Moody’s investor Service on Wednesday cut China’s sovereign credit rating for the first time since 1989, citing that the outlook of the financial strength in the world’s second largest economy will worsen in the coming years as economy growth slows and debt continues to increase.
Moody’s downgraded China’s credit rating to A1 from Aa3 and changed its outlook to stable from negative.
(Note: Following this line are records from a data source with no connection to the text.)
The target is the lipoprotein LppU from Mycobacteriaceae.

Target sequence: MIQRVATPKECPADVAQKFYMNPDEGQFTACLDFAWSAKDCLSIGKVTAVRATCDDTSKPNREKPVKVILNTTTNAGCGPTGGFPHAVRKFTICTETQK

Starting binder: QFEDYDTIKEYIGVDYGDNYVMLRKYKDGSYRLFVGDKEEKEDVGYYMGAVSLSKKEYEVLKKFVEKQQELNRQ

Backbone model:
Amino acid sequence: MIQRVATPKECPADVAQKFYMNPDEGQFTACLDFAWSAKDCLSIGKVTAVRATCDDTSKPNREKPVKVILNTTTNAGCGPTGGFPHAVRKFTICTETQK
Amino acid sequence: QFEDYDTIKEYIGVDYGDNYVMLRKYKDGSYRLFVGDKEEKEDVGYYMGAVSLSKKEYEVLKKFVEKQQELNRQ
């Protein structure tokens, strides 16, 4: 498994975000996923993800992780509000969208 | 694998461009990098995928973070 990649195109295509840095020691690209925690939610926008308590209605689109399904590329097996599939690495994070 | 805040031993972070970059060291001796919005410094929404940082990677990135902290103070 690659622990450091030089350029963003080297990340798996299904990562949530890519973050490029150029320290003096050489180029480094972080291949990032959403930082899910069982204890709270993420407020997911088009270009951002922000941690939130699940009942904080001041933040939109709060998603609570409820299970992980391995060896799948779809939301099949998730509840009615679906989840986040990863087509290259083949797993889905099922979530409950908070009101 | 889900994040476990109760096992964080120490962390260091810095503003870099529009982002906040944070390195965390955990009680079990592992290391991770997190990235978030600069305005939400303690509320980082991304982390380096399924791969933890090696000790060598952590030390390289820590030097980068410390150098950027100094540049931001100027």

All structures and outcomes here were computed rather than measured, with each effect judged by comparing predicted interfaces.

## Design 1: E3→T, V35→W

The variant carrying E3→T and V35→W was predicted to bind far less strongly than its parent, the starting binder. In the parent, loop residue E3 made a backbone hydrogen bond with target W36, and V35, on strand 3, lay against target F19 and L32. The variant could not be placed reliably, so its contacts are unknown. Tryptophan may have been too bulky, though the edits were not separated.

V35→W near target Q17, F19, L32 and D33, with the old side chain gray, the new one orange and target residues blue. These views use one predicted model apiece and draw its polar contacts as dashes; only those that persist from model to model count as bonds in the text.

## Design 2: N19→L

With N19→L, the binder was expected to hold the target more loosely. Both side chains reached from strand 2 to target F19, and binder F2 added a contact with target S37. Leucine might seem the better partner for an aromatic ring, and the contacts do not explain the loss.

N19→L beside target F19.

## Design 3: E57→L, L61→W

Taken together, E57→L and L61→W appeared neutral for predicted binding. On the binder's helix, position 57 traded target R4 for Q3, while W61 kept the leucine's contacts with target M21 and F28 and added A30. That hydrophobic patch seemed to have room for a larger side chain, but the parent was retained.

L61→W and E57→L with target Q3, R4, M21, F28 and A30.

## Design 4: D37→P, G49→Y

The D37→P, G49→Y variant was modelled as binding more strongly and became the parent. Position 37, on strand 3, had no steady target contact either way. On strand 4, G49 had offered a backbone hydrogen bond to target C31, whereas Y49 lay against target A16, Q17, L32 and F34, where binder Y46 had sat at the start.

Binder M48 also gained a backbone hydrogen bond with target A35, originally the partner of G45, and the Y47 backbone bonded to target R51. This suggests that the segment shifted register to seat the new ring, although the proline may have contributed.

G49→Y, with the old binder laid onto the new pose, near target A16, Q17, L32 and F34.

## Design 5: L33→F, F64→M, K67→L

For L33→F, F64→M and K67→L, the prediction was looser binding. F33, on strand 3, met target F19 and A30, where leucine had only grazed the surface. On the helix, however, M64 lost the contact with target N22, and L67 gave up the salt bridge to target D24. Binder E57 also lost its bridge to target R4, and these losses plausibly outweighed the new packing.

"The stable outlook reflects our assessment that, at the A1 rating level, risks are balanced," Moody’s said in the statement Wednesday. "The erosion in China’s credit profile will be gradual and, we expect, eventually contained as reforms deepen. The strengths of its credit profile will allow the sovereign to remain resilient to negative shocks, with GDP growth likely to stay strong compared to other sovereigns, still considerable scope for policy to adapt to support the economy, and a largely closed capital account."
The Chinese stocks fell in the early trading after the news. But it pared its losses in the afternoon. The yuan didn’t react much on the news.
China’s finance ministry replied on the Moody’s move and didn’t agree with the cutting. It said that the ratings company underestimated the government’s ability to boost demand and it also overstated the difficulties.
“Moody’s views that China’s non-financial debt will rise rapidly and the government would continue to maintain growth via stimulus measures are exaggerating difficulties facing the Chinese economy, and underestimating the Chinese government’s ability to deepen supply-side structural reform and appropriately expand aggregate demand,” the ministry said in a statement.